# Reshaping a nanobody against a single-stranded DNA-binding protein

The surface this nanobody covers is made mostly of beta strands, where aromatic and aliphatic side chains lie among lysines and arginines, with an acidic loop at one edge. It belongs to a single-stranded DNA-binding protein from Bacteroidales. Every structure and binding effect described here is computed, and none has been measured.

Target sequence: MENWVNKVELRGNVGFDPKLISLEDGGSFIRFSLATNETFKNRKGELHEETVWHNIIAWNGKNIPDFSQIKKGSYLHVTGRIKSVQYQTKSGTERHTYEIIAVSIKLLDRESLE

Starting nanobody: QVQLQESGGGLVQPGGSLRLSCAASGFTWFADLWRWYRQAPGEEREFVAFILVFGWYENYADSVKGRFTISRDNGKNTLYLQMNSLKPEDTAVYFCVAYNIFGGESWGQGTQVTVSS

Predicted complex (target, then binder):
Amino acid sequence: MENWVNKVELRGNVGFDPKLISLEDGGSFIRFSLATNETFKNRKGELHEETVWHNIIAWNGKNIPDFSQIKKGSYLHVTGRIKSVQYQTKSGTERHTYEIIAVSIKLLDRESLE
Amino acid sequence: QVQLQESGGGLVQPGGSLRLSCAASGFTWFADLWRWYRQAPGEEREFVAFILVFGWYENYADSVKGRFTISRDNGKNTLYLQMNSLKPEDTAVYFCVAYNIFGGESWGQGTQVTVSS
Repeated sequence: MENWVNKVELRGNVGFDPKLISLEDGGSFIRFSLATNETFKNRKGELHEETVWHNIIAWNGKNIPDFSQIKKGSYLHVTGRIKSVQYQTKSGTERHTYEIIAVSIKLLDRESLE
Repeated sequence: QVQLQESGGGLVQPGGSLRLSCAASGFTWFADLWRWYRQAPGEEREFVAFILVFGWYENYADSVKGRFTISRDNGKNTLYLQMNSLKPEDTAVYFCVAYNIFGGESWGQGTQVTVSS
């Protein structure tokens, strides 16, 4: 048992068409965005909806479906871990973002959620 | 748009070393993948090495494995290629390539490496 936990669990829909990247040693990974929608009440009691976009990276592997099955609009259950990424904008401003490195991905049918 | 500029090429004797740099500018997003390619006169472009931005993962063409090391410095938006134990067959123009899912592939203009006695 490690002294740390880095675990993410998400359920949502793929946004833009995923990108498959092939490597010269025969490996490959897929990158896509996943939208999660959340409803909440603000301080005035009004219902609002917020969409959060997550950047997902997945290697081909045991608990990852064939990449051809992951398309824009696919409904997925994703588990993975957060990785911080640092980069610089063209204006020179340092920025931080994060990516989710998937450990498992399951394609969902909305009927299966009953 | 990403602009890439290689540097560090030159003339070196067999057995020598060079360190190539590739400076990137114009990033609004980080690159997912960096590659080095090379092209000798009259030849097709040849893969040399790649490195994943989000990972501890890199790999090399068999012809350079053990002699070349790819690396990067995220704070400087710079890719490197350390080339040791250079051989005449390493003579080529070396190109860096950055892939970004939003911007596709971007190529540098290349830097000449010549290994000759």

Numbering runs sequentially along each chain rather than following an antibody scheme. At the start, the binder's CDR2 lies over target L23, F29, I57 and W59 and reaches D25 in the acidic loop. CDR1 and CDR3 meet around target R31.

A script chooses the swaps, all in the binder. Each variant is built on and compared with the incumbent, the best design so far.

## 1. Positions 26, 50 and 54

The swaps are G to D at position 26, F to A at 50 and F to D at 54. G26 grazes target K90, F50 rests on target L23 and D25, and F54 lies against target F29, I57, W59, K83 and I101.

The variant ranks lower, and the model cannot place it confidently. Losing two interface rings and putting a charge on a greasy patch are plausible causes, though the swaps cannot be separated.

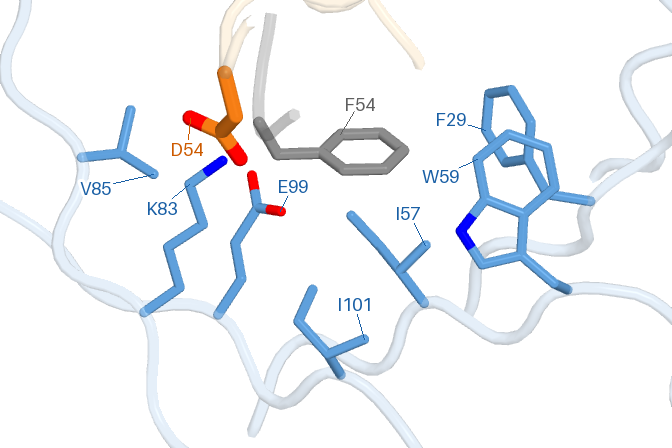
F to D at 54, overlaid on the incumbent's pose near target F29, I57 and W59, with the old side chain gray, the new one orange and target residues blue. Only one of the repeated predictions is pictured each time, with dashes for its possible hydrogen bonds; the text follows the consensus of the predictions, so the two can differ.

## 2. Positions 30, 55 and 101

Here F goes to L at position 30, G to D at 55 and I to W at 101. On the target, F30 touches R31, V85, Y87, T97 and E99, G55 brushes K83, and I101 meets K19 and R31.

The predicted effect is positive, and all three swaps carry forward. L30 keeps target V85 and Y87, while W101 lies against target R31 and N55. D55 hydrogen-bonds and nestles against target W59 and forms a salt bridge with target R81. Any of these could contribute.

****

**WORK ORDER**
Please report every line among the entries that includes "binding".

**PROBLEM SOLUTION**
# Reshaping a nanobody against a single-stranded DNA-binding protein
The surface this nanobody covers is made mostly of beta strands, where aromatic and aliphatic side chains lie among lysines and arginines, with an acidic loop at one edge. It belongs to a single-stranded DNA-binding protein from Bacteroidales. Every structure and binding effect described here is computed, and none has been measured.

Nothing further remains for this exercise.